[Exercise goal]:
Where "QVQLVESGGGLVQPGGSLRLSCAASGFTFSDYSMNWYRQVPGQGLEWVTSIGRRGKTVYADSVKGRFTVSRDNPKSTVSLQMNSLKPEDTGVYYCMALDFKNLSDYHWGQGTQVTVSS" occurs in a line of the entries below, copy that line.

Items from a data source:
◆ ◆ ◆ ◆ ◆

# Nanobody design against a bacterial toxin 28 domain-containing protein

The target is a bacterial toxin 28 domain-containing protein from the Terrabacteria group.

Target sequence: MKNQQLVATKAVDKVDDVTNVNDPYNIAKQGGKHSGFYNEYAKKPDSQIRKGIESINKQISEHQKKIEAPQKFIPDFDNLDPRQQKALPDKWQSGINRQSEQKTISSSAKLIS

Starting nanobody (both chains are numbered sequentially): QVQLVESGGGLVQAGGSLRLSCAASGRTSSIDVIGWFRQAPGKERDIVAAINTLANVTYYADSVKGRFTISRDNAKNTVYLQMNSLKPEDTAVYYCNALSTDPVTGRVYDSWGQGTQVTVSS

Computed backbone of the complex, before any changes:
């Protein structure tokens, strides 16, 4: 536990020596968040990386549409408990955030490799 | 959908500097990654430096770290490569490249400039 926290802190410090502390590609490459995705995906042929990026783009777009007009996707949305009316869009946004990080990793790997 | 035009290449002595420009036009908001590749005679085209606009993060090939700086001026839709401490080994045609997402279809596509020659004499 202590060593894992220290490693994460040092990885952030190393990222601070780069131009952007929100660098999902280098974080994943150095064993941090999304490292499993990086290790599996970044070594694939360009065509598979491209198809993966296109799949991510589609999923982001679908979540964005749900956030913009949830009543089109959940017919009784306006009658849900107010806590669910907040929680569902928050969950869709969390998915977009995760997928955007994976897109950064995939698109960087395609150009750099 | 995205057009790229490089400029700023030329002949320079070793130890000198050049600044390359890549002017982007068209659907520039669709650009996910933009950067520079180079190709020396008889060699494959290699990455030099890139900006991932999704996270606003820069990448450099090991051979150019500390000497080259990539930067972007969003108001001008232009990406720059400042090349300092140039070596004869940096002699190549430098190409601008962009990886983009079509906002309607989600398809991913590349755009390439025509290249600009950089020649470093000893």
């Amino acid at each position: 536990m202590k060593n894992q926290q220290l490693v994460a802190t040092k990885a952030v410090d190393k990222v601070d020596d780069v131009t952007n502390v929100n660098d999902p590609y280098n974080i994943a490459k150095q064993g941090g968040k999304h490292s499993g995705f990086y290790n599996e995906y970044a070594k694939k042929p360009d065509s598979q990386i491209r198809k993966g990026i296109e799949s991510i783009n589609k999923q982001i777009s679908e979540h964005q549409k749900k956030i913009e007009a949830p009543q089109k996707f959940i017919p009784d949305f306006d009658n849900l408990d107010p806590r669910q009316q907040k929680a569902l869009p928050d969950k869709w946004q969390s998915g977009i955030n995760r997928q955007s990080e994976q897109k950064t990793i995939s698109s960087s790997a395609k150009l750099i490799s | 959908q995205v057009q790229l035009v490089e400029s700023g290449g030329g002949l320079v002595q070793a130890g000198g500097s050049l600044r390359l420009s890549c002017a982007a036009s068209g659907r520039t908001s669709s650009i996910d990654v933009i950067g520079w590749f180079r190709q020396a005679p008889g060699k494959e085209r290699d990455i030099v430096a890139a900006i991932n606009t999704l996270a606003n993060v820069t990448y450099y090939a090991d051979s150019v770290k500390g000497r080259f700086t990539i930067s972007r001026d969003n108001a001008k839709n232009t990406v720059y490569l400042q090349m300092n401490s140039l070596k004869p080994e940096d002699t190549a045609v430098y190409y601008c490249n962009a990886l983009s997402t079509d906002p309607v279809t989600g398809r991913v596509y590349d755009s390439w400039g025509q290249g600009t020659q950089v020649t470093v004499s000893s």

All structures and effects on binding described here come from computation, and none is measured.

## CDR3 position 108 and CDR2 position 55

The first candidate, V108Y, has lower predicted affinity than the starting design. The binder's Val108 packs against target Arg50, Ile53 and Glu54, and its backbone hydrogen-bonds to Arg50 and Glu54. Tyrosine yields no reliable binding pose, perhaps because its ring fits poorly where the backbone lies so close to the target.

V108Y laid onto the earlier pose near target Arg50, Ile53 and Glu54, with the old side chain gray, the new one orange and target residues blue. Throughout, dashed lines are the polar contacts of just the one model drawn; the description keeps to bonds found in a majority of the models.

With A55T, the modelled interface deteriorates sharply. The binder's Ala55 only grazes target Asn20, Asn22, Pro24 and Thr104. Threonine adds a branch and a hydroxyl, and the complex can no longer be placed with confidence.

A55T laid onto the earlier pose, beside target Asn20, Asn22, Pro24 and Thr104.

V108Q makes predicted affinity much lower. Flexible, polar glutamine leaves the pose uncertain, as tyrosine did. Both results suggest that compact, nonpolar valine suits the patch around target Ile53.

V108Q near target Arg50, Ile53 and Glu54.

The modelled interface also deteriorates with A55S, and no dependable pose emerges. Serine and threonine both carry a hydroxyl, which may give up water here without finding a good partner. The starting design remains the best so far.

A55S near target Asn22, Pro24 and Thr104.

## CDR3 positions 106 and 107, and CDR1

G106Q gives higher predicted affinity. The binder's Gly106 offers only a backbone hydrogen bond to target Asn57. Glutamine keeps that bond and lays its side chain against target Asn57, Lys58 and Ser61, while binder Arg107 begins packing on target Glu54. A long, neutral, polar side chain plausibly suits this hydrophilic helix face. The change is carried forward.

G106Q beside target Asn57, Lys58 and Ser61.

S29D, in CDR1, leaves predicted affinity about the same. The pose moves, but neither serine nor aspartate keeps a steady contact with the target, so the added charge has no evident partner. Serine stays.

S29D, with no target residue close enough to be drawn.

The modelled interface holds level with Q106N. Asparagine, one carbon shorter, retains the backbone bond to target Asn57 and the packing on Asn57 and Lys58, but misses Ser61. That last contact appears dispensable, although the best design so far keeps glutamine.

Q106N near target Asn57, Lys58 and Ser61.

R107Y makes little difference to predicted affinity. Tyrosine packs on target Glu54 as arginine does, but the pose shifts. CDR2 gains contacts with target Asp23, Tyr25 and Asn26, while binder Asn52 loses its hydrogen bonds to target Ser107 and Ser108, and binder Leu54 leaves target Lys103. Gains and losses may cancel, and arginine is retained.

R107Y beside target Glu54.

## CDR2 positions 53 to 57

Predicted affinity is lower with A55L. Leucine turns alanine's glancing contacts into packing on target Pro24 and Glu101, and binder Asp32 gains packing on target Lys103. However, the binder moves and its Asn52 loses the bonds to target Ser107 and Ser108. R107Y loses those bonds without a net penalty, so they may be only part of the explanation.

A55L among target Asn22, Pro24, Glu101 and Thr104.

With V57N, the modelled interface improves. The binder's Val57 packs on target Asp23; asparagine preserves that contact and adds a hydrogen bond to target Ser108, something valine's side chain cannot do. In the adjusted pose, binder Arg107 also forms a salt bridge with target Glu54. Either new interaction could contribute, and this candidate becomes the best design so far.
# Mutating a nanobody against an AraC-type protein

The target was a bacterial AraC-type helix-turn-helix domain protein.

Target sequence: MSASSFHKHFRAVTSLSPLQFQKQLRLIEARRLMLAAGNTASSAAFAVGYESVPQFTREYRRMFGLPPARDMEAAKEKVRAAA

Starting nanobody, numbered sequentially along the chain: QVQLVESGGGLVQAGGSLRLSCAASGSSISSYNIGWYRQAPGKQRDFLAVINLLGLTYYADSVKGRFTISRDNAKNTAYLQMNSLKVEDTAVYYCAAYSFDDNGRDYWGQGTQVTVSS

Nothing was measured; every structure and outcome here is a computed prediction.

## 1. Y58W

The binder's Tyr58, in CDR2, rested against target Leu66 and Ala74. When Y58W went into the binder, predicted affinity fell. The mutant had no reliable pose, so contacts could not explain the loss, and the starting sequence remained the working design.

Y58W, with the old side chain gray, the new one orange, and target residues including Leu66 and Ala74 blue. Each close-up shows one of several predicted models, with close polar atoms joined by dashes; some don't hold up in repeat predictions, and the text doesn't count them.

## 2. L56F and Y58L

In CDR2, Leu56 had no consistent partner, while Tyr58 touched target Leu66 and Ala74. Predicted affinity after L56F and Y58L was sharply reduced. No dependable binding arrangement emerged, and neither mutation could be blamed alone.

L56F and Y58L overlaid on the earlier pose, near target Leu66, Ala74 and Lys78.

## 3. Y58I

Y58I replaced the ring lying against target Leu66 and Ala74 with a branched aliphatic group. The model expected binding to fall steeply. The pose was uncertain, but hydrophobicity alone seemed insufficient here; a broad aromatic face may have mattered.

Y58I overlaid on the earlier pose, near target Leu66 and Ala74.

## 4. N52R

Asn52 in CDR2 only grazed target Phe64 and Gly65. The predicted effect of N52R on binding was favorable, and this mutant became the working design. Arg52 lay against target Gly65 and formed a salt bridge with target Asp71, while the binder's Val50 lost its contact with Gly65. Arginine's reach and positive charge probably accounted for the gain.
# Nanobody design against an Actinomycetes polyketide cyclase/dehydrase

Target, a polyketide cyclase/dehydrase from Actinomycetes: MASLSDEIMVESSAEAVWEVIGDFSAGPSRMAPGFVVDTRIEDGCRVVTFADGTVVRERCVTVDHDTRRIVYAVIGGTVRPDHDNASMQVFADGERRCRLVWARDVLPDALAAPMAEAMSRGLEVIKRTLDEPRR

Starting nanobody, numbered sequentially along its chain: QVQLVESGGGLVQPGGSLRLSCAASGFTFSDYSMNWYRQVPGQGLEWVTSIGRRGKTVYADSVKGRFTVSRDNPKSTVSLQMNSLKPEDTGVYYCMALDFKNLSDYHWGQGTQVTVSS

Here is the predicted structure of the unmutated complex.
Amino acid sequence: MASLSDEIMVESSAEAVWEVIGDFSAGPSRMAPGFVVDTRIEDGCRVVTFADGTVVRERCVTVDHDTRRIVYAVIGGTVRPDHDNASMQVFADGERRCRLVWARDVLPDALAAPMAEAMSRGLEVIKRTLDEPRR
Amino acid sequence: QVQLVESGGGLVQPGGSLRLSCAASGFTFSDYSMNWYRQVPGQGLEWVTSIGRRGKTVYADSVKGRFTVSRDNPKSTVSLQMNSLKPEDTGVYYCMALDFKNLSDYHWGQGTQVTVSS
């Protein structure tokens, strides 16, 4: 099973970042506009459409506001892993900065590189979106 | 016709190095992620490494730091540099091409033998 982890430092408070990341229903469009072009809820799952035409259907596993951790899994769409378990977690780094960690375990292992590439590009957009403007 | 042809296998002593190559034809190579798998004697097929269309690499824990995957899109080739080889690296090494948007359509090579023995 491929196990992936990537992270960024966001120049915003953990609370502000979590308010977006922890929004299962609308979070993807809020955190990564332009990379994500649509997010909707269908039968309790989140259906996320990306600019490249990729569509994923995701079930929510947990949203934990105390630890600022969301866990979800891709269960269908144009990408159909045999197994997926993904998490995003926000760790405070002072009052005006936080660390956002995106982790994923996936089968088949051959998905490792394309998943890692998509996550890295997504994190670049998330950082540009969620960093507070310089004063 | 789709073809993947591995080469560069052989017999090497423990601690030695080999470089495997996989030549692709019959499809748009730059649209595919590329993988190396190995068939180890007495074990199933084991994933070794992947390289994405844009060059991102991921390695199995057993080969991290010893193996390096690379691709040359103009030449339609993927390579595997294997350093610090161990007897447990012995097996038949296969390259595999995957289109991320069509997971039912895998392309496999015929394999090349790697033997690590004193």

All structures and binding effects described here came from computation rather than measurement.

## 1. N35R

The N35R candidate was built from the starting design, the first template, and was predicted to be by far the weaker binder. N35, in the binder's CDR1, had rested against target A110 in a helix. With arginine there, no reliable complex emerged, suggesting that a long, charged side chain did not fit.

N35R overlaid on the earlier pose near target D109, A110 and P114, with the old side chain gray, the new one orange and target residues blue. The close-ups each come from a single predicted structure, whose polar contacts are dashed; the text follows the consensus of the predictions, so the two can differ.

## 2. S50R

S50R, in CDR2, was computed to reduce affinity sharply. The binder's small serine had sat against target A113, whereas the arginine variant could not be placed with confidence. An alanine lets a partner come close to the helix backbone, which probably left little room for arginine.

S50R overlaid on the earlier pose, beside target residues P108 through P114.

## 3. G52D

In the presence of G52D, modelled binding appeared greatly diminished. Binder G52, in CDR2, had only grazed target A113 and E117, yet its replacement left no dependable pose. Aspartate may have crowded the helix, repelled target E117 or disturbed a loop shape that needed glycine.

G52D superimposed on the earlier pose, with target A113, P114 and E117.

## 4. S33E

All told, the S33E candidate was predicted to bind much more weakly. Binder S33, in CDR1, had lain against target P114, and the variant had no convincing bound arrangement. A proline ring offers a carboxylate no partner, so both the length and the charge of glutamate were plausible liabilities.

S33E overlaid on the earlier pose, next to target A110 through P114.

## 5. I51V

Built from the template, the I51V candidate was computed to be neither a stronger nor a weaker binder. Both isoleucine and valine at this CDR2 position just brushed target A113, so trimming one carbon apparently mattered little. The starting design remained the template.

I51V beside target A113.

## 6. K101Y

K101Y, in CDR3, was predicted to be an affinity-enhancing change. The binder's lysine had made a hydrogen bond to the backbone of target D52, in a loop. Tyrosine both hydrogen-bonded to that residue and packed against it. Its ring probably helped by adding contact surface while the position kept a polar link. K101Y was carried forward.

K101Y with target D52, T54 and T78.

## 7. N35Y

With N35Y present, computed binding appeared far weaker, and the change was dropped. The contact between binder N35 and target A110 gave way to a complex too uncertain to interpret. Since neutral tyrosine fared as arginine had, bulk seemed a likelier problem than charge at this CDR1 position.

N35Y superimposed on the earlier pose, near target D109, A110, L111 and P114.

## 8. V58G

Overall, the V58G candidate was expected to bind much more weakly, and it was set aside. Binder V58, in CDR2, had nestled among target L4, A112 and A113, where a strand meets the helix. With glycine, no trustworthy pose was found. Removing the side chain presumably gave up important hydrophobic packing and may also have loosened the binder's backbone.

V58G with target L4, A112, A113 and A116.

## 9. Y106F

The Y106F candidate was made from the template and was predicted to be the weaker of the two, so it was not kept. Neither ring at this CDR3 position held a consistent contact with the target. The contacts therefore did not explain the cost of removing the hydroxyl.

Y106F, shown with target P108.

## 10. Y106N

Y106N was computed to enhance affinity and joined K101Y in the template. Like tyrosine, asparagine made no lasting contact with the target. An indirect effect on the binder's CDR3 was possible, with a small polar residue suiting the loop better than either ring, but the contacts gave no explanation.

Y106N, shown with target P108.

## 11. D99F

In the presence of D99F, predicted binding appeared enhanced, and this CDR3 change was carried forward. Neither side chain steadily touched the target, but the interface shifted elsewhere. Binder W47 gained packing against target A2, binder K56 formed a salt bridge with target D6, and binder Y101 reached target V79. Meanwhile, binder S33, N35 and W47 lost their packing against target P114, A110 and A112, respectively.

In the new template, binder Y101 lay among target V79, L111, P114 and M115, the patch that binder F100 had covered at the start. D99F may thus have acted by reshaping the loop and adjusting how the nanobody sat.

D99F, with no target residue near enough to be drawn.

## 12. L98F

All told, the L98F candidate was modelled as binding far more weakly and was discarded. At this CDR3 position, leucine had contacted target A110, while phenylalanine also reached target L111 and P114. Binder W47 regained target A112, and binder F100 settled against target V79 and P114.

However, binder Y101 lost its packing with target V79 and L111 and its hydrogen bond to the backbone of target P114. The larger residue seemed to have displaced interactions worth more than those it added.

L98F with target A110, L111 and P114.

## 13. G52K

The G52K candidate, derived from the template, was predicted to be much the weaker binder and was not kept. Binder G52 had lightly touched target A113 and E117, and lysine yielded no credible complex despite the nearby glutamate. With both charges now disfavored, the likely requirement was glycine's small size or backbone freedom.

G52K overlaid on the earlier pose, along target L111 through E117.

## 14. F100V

◆ ◆ ◆ ◆ ◆

[Answer to this task]:
Starting nanobody, numbered sequentially along its chain: QVQLVESGGGLVQPGGSLRLSCAASGFTFSDYSMNWYRQVPGQGLEWVTSIGRRGKTVYADSVKGRFTVSRDNPKSTVSLQMNSLKPEDTGVYYCMALDFKNLSDYHWGQGTQVTVSS
Amino acid sequence: QVQLVESGGGLVQPGGSLRLSCAASGFTFSDYSMNWYRQVPGQGLEWVTSIGRRGKTVYADSVKGRFTVSRDNPKSTVSLQMNSLKPEDTGVYYCMALDFKNLSDYHWGQGTQVTVSS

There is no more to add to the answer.